Теперь у него оставалось только два противника. Эдуард Петрович встал напротив Алисы, оценил позицию, покачал головой и сказал Юльке Грибковой заговорщическим голосом:
  — Надо, чтобы она осталась у нас в школе. Если ты патриот, ты этого, Грибкова, добьешься.
  Тогда Юлька поняла, что Алиса может выиграть у самого гроссмейстера.
  — Я бы сама мечтала, — сказала она физкультурнику.
  А Алиса смотрела на доску Коли Сулимы и никак не могла придумать, как одолеть гроссмейстера. Получалось, что гроссмейстер навяжет Коле обмен ферзей, а потом добьётся вечного шаха. Получится ничья.
  — Сдаваться? — спросил Коля Алису.
  — Ты с ума сошёл!
  В этот момент подошёл гроссмейстер.
  — Каково ваше решение? — спросил он у Сулимы.
  — Можно я еще подумаю? — спросил Сулима.
  — Думайте.
  Гроссмейстер вернулся к Алисе.
  — Так, — сказал он, увидев её ход. — Что ж, спасибо. Мне урок за самоуверенность. Сдаюсь.
   — Он пожал Алисе руку.
  Алиса встала и сказала:
  — Вам спасибо. На вашем месте я из тридцати партий десять бы проиграла. Это же тяжёлый труд — держать в голове столько позиций.

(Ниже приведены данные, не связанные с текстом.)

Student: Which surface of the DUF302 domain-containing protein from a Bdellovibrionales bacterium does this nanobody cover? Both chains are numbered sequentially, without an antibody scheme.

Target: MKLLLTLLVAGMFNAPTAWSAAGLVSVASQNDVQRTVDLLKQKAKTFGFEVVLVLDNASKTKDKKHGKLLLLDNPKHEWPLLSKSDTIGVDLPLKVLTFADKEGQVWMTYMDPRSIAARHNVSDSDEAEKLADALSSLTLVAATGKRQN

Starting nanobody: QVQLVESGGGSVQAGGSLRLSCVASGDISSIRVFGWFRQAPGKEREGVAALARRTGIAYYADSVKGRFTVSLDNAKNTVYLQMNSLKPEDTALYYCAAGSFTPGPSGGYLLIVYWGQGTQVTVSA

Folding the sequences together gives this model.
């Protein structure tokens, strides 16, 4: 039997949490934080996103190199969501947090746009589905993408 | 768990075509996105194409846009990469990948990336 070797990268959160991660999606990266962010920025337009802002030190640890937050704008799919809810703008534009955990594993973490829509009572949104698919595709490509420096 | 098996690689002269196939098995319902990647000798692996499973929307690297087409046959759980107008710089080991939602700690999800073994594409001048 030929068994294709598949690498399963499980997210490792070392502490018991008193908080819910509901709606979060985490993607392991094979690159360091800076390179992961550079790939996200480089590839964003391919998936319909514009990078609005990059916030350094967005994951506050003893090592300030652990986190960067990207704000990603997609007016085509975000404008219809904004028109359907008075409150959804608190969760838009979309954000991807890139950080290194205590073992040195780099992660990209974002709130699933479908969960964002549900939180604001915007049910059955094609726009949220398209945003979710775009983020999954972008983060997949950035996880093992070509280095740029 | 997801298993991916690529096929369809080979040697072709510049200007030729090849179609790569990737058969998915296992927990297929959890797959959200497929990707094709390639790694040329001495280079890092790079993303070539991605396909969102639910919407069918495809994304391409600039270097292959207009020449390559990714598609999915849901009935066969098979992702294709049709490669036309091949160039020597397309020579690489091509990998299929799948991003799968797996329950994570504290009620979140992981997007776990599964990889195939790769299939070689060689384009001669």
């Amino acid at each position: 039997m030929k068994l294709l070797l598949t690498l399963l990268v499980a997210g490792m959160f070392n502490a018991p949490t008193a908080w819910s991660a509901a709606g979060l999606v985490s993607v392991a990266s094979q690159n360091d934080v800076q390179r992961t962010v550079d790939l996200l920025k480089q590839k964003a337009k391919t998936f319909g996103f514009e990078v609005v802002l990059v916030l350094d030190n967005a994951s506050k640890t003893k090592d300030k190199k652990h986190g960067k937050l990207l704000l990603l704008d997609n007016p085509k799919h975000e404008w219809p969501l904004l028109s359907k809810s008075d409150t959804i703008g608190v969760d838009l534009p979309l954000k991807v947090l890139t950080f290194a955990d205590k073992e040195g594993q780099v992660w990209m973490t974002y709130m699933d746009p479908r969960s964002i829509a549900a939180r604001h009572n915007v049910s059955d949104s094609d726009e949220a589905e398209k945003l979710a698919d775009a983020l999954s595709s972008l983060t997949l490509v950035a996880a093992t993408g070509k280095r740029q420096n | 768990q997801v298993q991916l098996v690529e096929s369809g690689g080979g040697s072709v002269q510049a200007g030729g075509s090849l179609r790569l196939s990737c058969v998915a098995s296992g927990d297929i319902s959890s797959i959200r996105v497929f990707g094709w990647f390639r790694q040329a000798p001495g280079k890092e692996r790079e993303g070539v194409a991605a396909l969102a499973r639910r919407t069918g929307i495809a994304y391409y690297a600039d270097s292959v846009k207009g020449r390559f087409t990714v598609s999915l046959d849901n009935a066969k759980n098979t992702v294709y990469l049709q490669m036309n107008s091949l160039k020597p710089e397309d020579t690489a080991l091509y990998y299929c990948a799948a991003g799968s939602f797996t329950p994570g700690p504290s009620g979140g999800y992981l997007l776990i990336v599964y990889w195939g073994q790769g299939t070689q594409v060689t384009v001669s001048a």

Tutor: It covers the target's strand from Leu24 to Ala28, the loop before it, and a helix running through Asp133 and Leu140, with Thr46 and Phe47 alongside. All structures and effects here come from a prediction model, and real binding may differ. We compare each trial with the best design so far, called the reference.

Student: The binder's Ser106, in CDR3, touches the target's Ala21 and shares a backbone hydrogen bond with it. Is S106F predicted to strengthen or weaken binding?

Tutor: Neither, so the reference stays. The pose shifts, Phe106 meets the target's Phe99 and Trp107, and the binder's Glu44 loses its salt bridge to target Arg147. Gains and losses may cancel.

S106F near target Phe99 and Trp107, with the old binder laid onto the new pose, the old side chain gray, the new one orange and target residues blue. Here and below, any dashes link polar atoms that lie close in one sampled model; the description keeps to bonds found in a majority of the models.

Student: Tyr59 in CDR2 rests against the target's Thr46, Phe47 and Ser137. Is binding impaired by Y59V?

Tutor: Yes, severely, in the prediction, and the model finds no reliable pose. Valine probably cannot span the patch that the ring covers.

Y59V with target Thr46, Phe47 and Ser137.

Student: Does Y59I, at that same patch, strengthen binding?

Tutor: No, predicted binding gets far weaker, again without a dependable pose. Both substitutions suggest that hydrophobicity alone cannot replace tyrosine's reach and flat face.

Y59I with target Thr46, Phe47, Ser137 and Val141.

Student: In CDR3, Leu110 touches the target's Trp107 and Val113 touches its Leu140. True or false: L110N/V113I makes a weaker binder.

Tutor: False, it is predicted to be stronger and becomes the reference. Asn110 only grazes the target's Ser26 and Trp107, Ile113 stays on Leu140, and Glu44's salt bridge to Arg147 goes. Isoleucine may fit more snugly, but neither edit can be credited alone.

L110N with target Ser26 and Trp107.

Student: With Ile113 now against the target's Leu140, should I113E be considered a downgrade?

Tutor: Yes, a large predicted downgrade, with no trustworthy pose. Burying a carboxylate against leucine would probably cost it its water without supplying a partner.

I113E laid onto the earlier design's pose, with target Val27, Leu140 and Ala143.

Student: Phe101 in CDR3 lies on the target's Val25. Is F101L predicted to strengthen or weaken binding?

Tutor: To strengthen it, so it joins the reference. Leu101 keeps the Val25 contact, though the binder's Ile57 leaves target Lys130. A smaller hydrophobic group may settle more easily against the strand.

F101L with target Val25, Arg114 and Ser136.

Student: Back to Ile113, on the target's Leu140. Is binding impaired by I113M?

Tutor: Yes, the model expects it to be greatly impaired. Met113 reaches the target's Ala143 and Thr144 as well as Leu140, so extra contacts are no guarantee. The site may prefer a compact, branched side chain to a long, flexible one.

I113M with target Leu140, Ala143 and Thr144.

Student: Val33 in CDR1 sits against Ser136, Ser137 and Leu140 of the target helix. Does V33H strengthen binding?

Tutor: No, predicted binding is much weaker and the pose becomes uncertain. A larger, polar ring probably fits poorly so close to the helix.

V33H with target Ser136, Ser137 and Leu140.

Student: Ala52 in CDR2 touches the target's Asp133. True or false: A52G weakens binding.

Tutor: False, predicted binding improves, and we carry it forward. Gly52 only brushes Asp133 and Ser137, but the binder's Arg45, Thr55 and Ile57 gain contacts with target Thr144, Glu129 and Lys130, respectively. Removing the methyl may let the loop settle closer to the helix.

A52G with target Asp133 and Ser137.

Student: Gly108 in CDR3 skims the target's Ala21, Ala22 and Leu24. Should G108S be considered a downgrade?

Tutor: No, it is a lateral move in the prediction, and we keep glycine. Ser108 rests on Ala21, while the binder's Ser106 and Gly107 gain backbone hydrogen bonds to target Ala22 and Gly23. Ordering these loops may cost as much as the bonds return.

  — Нет, вы не правы, — сказал гроссмейстер. — Я держал в голове только три-четыре
позиции. Остальные не вызывали у меня опасений.
  Они повернулись к Коле Сулиме.
  Он ещё думал.
  Кроме Юльки и Эдуарда Петровича, никто не заметил, что гроссмейстер проиграл Алисе.
  Все уставились на доску Коли Сулимы.
  Коля три раза тянул руку к своему королю, всё никак не мог решить, куда его отвести, хотя
это уже не играло роли.
  Гроссмейстер двинул вперед своего ферзя.
  — Шах.
  — И вилка на твоего ферзя, — сказала Мила Руткевич вслух, хотя и без неё всем это было
ясно.
  Коля взглянул в отчаянии на соседний стул, где должна была сидеть Алиса, но там её не
было.
  — Ешь королеву, — сказал Наумов, который играл плохо и поэтому называл все фигуры
по-любительски.
  — Не «ешь королеву», а «возьми ферзя», — поправила его Мила.
  Коля в полной тишине поставил своего ферзя на место гроссмейстерского, и тот тут же
объявил ему вечный шах ладьёй и конём. Три раза они повторили ходы.
  — Ничья! — объявил Эдуард Петрович.
  — Ничья! — закричали болельщики. — Ничья! Ура!
  — Сулима с гроссмейстером вничью сыграл!
  — Минуту внимания! — сказал Эдуард Петрович. — Разрешите от вашего имени поблагодарить Владимира Аркадьевича за то, что он не пожалел своего времени, приехал к нам и провел этот сеанс.
  Все захлопали в ладоши.
  — Общий счет сеанса, — продолжал Эдуард Петрович, — двадцать восемь с половиной на полтора в пользу гроссмейстера.
  Все так и ахнули.
  — А кто же еще вничью сыграл? — спросила Мила Руткевич. — Это, наверно, ошибка.
  — Никакой ошибки, — сказал гроссмейстер. — Я тоже благодарен вам, ребята. Некоторые из моих сегодняшних соперников показали себя настоящими бойцами. Я даже думаю, что если бы мой последний соперник, с которым мы сыграли вничью, был немножко решительнее и меньше слушался своих болельщиков, он мог бы выиграть у меня, как и та девочка...
  — Какая девочка? — спросила Мила Руткевич.
  Гроссмейстер стал искать глазами Алису.
  — Так это же Алиса Селезнёва! — не выдержала Юлька. — Она выиграла у гроссмейстера!
  — Где Алиса? Какая Алиса?
  Ребята из других классов Алису еще не знали, и поднялась суета, и громче всех был слышен голос Бори Мессерера:
  — Я же вам говорил, что она супергерла! Моё открытие! Я её первый нарисовал!